■ Problem description
Taking the entries below from the top, restate each line exactly and end with the line containing "Here is the".

^^^^^^^^^^^^^^^^

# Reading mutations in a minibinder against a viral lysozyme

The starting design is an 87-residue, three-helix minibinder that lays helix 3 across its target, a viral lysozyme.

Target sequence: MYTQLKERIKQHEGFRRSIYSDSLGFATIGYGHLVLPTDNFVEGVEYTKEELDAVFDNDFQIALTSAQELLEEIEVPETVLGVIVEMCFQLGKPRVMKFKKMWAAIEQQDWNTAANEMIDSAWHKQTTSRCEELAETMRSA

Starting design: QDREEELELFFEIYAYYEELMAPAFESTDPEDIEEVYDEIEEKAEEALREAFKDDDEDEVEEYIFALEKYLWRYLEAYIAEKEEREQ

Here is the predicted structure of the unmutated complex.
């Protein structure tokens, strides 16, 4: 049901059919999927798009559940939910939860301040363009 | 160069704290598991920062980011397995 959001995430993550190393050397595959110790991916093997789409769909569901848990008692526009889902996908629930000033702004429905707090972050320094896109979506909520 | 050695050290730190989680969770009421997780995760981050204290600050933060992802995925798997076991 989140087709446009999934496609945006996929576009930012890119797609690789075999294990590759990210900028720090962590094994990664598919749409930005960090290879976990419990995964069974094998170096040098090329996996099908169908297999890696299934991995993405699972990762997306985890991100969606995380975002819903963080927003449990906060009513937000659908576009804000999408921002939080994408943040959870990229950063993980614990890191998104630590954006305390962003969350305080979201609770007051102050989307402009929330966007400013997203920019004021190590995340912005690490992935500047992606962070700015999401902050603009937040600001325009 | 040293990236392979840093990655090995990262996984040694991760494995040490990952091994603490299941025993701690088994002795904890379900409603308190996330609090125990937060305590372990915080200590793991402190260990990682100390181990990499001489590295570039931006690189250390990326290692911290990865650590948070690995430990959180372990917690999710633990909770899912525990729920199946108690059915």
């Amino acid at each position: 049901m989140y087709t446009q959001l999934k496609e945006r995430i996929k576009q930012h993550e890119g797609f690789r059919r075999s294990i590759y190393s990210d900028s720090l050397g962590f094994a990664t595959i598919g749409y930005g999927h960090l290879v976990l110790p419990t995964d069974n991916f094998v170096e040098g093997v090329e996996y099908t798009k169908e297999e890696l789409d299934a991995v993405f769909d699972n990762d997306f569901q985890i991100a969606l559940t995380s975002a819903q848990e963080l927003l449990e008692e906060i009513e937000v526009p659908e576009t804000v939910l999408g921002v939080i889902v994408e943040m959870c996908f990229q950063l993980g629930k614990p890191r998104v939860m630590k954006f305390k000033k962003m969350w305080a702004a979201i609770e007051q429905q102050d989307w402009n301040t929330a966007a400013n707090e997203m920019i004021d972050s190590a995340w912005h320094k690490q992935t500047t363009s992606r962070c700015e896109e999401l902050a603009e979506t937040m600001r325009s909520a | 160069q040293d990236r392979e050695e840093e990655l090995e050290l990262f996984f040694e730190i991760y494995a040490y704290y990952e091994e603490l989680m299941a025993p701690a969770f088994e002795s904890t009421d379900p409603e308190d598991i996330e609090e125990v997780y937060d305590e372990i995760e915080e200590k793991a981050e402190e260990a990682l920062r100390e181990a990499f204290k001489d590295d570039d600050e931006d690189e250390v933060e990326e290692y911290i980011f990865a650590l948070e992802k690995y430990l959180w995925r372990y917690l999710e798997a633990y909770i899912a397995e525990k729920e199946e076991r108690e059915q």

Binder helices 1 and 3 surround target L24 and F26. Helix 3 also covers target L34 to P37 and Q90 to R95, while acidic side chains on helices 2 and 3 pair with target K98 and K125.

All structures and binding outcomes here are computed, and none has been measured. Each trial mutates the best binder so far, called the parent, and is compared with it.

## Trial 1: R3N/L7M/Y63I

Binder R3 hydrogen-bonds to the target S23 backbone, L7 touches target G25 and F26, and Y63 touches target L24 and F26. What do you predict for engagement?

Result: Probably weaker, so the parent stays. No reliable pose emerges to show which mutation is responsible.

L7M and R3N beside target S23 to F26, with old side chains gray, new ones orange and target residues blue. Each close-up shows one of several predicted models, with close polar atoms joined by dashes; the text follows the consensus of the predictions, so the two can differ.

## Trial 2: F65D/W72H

^^^^^^^^^^^^^^^^

■ Solution
# Reading mutations in a minibinder against a viral lysozyme

The starting design is an 87-residue, three-helix minibinder that lays helix 3 across its target, a viral lysozyme.

Target sequence: MYTQLKERIKQHEGFRRSIYSDSLGFATIGYGHLVLPTDNFVEGVEYTKEELDAVFDNDFQIALTSAQELLEEIEVPETVLGVIVEMCFQLGKPRVMKFKKMWAAIEQQDWNTAANEMIDSAWHKQTTSRCEELAETMRSA

Starting design: QDREEELELFFEIYAYYEELMAPAFESTDPEDIEEVYDEIEEKAEEALREAFKDDDEDEVEEYIFALEKYLWRYLEAYIAEKEEREQ

Here is the predicted structure of the unmutated complex.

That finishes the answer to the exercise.